Each line from the start of the data below through the one containing "The binder covers" must be reproduced exactly.

### Data excerpts
============================================================

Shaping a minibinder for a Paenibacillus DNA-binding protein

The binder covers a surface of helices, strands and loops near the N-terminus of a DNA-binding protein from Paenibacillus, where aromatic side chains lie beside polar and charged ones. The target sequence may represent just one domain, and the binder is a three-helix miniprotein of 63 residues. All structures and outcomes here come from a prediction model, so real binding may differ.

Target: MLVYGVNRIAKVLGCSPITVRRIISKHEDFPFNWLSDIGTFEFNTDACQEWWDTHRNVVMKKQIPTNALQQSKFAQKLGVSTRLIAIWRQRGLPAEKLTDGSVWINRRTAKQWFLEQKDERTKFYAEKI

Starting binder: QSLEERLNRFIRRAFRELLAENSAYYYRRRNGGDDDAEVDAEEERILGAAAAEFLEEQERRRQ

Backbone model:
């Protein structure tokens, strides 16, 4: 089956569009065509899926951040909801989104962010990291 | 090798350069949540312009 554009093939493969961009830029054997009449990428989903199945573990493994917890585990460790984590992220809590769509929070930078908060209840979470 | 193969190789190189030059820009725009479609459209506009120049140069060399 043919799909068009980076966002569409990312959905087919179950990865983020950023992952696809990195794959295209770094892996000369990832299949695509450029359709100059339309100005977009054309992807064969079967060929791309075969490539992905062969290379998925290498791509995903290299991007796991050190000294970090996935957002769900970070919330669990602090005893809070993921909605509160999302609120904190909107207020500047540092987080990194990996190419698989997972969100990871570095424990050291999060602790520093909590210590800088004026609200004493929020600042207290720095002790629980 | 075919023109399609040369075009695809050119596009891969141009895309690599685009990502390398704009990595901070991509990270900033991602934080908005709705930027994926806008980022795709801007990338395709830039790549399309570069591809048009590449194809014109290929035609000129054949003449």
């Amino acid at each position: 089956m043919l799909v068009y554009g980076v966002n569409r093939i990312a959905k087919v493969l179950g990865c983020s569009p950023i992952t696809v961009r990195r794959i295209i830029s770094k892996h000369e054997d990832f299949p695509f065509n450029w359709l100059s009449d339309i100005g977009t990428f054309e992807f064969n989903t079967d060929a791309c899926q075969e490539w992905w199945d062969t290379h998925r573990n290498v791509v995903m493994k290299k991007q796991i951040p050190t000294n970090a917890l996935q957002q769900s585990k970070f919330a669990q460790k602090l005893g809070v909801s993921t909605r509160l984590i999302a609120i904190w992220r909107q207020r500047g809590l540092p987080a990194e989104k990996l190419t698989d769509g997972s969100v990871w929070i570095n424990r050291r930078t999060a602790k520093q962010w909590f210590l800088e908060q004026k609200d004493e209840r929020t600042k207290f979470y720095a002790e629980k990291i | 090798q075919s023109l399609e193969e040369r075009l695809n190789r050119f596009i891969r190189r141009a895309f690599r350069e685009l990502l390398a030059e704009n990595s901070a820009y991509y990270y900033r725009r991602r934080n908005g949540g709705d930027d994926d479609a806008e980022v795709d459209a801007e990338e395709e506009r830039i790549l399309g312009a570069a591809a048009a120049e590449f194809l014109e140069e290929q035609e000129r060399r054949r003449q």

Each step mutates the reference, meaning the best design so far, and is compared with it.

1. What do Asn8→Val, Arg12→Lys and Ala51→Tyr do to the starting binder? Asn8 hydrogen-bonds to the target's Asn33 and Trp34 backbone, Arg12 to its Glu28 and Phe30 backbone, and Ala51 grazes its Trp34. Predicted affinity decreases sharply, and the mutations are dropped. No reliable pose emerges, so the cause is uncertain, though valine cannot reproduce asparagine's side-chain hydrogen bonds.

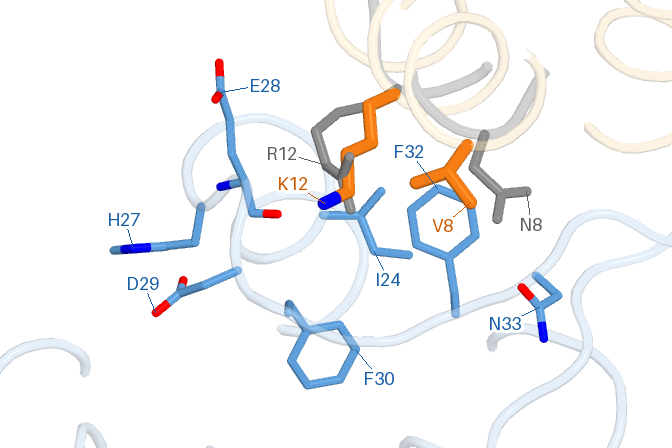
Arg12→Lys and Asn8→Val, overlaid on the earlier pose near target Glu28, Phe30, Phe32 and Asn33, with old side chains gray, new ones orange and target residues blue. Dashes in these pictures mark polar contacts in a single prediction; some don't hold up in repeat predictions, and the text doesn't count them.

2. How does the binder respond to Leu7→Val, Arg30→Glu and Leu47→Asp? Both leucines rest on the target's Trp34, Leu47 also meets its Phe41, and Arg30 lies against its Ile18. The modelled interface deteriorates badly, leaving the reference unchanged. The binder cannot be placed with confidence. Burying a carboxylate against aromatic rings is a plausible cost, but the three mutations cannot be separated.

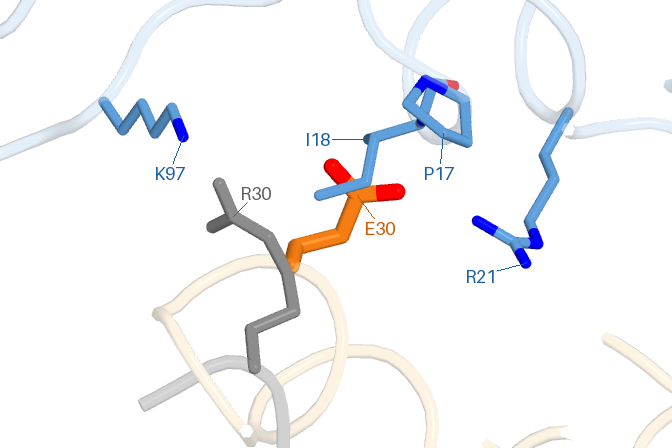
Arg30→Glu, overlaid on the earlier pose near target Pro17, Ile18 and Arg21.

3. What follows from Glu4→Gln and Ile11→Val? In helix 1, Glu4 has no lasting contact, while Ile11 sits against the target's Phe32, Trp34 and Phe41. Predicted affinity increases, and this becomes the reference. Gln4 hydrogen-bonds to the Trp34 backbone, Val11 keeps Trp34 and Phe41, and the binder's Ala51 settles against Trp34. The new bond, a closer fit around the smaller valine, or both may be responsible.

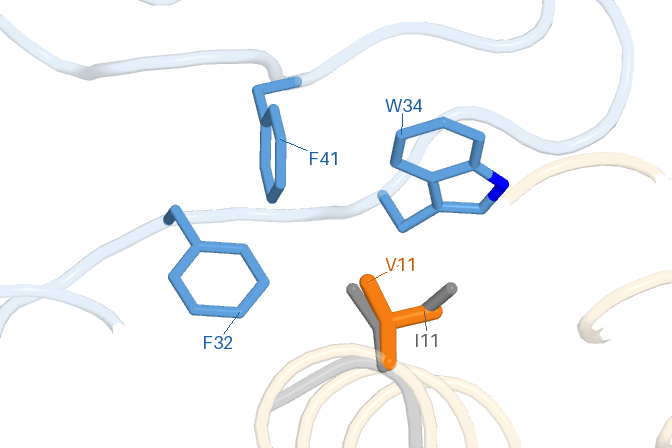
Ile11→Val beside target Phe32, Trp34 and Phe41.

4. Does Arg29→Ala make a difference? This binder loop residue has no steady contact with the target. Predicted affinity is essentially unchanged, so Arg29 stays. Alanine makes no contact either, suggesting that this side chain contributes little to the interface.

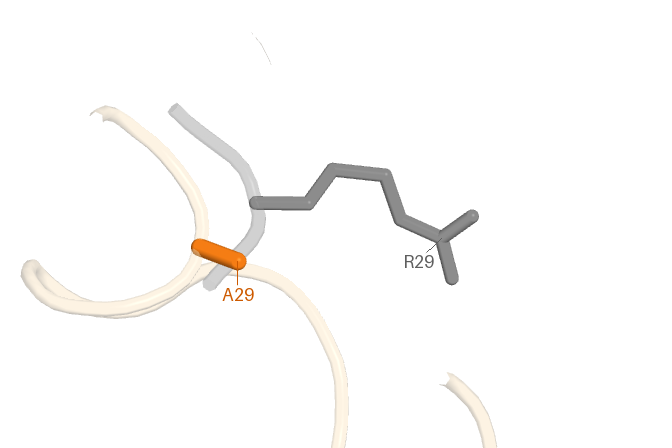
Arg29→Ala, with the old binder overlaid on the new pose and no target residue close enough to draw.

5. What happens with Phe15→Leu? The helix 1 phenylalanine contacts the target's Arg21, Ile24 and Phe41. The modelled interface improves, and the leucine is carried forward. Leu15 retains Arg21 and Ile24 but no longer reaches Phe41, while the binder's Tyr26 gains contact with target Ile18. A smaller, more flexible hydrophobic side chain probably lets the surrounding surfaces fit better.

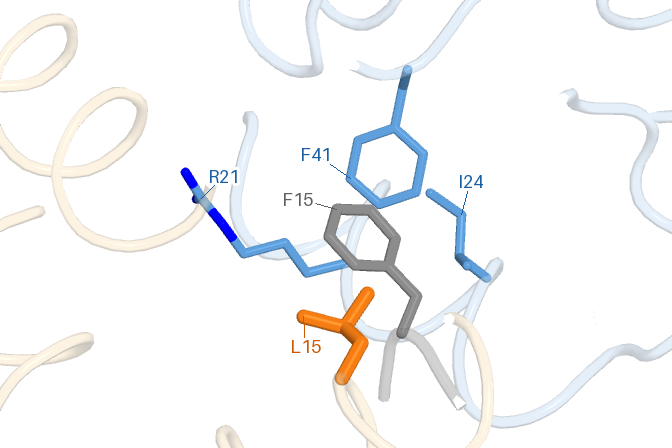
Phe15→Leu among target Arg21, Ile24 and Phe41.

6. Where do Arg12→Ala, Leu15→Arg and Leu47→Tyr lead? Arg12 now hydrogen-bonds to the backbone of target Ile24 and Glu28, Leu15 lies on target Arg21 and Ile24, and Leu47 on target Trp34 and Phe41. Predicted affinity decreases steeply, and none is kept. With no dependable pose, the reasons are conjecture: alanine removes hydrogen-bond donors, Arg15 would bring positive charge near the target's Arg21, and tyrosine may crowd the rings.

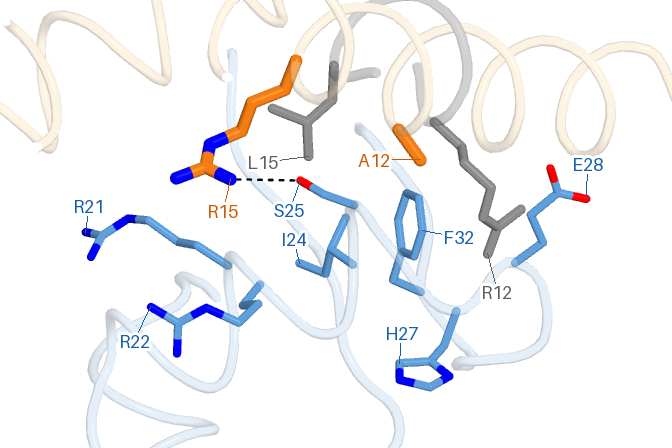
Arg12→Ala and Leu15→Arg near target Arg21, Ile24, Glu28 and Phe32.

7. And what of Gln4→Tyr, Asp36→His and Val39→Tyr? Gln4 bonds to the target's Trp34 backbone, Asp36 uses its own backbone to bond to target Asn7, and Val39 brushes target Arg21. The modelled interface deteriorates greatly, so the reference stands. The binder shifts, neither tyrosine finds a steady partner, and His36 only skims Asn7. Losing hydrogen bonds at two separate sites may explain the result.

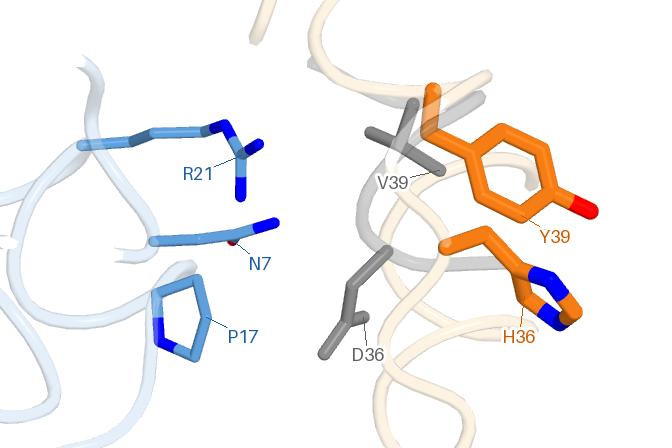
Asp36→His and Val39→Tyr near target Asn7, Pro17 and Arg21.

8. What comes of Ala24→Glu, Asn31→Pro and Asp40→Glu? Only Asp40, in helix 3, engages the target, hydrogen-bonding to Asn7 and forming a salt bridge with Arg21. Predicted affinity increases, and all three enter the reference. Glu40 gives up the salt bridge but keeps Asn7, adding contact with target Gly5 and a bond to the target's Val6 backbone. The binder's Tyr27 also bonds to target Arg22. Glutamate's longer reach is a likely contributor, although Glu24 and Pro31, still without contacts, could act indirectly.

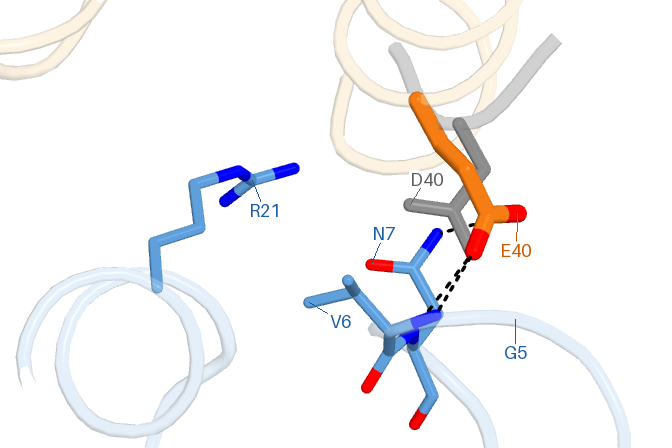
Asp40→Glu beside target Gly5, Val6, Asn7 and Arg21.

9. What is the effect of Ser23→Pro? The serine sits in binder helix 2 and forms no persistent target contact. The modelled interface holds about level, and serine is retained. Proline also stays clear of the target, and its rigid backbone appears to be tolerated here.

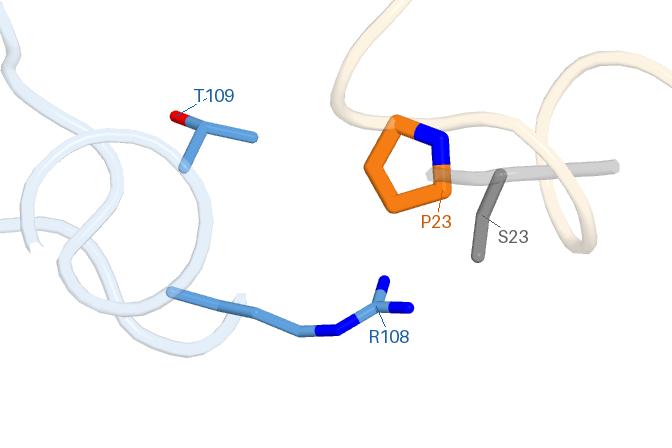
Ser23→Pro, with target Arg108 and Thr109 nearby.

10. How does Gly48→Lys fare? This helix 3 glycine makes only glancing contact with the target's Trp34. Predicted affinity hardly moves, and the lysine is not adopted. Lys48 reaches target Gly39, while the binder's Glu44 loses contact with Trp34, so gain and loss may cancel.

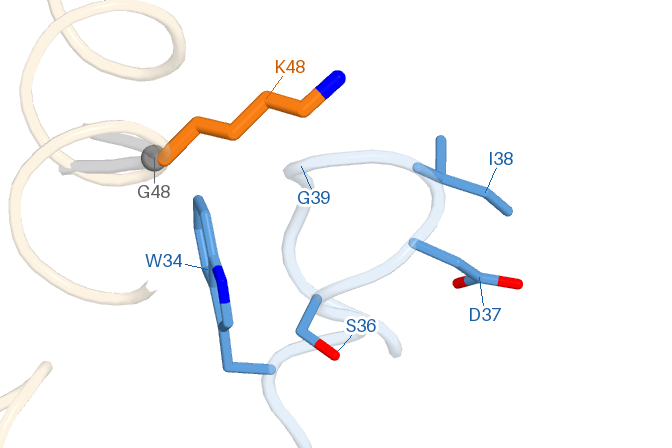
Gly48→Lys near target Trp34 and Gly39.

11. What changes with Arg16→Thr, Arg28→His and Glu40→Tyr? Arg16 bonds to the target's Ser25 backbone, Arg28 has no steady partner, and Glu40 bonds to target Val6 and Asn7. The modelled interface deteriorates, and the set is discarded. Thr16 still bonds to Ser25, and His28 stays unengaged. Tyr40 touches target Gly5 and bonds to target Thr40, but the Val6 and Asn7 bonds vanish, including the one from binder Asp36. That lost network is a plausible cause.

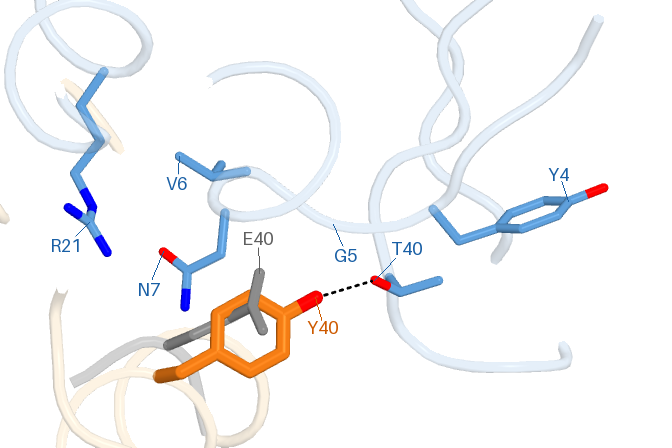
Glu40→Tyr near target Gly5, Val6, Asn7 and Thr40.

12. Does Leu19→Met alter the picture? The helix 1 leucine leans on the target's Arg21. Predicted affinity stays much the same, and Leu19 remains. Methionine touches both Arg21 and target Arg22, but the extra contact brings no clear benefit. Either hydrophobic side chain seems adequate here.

============================================================

### RESPONSE BELOW
Shaping a minibinder for a Paenibacillus DNA-binding protein

The binder covers a surface of helices, strands and loops near the N-terminus of a DNA-binding protein from Paenibacillus, where aromatic side chains lie beside polar and charged ones. The target sequence may represent just one domain, and the binder is a three-helix miniprotein of 63 residues. All structures and outcomes here come from a prediction model, so real binding may differ.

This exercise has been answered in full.